Beyond the neuron: Role of non-neuronal cells in stress disorders

Abstract

Stress disorders are leading causes of disease burden in the U.S. and worldwide, yet available therapies are fully effective in less than half of all individuals with these disorders. Although to date, much of the focus has been on neuron-intrinsic mechanisms, emerging evidence suggests that chronic stress can affect a wide range of cell types in the brain and periphery, which are linked to maladaptive behavioral outcomes. Here, we synthesize emerging literature and discuss mechanisms of how non-neuronal cells in limbic regions of brain interface at synapses, the neurovascular unit, and other sites of intercellular communication to mediate the deleterious, or adaptive (i.e., pro-resilient), effects of chronic stress in rodent models and in human stress-related disorders. We believe that such an approach may one day allow us to adopt a holistic "whole body" approach to stress disorder research, which could lead to more precise diagnostic tests and personalized treatment strategies. Stress is a major risk factor for many psychiatric disorders. Cathomas et al. review new insight into how non-neuronal cells mediate the deleterious effects, as well as the adaptive, protective effects, of stress in rodent models and human stress-related disorders.

Fig 1.. Interactions among non-neuronal cells in brain.

Non-neuronal cells interact at cellular barriers, including the blood brain barrier (BBB), synapses, and other sites of intercellular communication in the brain.
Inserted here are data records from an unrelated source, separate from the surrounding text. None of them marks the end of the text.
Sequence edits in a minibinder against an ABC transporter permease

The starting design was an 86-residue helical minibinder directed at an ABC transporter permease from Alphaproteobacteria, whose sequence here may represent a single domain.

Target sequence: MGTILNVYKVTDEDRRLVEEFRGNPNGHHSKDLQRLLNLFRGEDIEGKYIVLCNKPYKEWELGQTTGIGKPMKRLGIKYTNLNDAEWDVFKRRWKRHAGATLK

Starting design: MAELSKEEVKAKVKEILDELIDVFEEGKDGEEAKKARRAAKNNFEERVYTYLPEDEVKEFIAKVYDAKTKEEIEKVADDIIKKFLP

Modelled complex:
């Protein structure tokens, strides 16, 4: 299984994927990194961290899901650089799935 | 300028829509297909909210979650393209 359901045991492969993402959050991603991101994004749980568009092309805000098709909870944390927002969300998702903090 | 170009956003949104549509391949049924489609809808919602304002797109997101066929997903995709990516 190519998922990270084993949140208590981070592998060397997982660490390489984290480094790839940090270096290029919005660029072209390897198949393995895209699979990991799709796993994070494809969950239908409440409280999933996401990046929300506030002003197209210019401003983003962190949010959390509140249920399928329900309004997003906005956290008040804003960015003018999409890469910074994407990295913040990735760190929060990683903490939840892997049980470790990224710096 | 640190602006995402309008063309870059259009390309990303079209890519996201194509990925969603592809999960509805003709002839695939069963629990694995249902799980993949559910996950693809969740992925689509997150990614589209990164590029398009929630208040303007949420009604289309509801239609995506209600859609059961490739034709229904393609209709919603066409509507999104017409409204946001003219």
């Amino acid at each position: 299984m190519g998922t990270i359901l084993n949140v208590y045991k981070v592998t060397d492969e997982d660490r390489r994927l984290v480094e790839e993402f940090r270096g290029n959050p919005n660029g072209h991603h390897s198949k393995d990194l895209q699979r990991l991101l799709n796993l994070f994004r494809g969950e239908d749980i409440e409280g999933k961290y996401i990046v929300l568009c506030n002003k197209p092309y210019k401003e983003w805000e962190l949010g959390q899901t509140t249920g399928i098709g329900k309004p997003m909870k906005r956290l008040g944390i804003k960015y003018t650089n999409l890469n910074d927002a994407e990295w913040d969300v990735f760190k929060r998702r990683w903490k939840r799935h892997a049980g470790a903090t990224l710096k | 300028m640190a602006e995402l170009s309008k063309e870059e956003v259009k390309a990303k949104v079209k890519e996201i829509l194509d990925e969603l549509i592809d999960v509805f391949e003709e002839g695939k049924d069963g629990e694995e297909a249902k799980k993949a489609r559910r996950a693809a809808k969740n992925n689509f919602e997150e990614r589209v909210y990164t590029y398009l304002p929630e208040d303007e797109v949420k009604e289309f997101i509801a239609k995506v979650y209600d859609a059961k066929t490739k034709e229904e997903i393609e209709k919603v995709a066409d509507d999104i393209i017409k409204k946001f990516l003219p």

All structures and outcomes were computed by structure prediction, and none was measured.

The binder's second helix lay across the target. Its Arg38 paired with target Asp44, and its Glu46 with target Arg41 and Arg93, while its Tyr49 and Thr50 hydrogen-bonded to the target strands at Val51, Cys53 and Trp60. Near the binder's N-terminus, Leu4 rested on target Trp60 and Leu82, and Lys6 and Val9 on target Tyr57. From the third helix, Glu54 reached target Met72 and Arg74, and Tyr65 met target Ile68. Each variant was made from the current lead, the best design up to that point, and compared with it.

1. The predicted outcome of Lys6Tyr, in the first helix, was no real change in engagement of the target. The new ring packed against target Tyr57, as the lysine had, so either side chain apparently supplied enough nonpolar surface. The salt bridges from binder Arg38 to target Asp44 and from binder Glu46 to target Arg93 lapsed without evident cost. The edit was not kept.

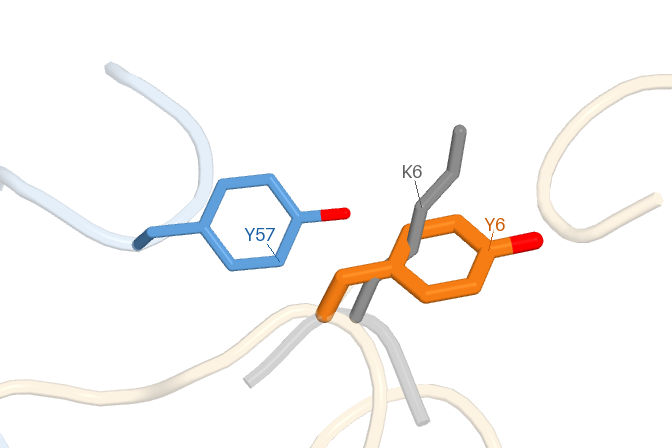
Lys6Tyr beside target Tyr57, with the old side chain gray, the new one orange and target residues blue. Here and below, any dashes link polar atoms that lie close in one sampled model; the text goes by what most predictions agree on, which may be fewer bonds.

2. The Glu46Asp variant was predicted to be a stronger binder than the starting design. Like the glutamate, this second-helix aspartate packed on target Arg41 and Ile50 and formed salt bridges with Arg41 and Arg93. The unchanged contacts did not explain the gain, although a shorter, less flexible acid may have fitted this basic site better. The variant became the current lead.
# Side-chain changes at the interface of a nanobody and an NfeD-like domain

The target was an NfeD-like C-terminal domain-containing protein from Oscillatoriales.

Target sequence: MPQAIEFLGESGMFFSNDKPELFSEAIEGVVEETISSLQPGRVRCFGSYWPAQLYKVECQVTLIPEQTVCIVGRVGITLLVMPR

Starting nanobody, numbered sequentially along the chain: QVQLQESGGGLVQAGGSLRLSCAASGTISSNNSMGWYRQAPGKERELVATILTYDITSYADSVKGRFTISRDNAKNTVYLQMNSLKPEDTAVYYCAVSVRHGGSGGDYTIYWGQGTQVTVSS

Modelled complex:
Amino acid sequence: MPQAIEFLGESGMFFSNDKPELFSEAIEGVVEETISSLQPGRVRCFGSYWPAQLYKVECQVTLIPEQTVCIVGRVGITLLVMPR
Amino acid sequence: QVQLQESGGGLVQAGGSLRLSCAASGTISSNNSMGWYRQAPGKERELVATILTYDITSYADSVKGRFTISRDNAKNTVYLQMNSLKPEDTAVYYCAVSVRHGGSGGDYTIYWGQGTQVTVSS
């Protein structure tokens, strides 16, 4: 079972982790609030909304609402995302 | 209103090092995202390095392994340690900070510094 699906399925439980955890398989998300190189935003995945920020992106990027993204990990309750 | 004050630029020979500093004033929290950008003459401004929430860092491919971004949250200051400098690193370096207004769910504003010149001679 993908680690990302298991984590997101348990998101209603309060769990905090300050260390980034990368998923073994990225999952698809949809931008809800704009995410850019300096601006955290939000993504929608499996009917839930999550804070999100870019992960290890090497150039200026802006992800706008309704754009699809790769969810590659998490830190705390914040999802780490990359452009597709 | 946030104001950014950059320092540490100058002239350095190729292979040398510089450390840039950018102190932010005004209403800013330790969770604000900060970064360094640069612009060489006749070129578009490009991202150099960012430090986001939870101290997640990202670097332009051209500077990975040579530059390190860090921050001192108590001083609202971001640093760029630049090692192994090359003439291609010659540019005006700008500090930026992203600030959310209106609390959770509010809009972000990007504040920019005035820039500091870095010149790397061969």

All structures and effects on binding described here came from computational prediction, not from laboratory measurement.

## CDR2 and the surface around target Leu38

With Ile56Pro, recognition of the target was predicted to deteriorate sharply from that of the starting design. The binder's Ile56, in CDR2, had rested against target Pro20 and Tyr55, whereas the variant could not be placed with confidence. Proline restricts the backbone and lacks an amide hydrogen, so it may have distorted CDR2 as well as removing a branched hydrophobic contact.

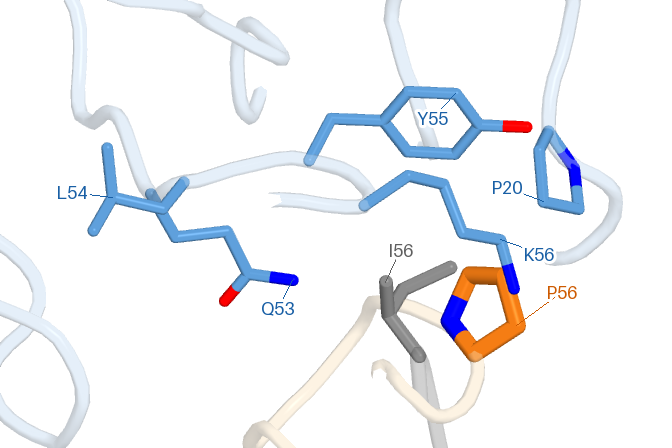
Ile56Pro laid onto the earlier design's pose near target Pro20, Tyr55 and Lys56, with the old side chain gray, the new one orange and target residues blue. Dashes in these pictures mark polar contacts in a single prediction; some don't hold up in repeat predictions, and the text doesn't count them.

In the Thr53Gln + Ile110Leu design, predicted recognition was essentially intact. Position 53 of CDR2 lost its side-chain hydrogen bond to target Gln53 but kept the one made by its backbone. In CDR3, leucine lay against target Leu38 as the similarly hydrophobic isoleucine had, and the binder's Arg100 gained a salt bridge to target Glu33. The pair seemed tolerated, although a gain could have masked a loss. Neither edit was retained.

Oligodendrocytes (turquoise); astrocytes (yellow); monocytes (white); microglia (blue); endothelial cells (brown); neurons (purple).

Fig 2.. Stress effects on astrocytes.

Stress effects on astrocytes (yellow) and their interaction with the blood-brain barrier (BBB). As shown in the inset, SLC1A2 (also known as GLT1 or EAAT2) removes glutamate from the extracellular space. SLC1A2 is downregulated in both humans and rodent models of stress and depression. Additionally, loss of astrocyte endfeet integrity may loosen the BBB and allow peripheral factors into the brain.

Fig 3.. Stress effects on central and peripheral myeloid cells.

Stress results in trafficking of peripheral monocytes (white) to the brain via upregulation of chemokine receptors. In the brain, stress leads to activation of microglia (blue) and increased secretion of cytokines and production of reactive oxygen species.

Fig 4.. Stress impairs function of the blood-brain barrier (BBB).

Stress leads to a damage of endothelial cells (brown), including brain-region specific downregulation of the tight junction protein claudin-5 (inset) resulting in increased permeability of the BBB and infiltration of peripheral factors such as cytokines.

Fig 5.. Stress effects on oligodendrocyte lineage (OL) cells.

Stress induces brain-region-specific impairments of myelination that is a result of reduced OL cell differentiation and maturation potentially through mechanisms such as oxidative stress or immune dysregulation in the periphery.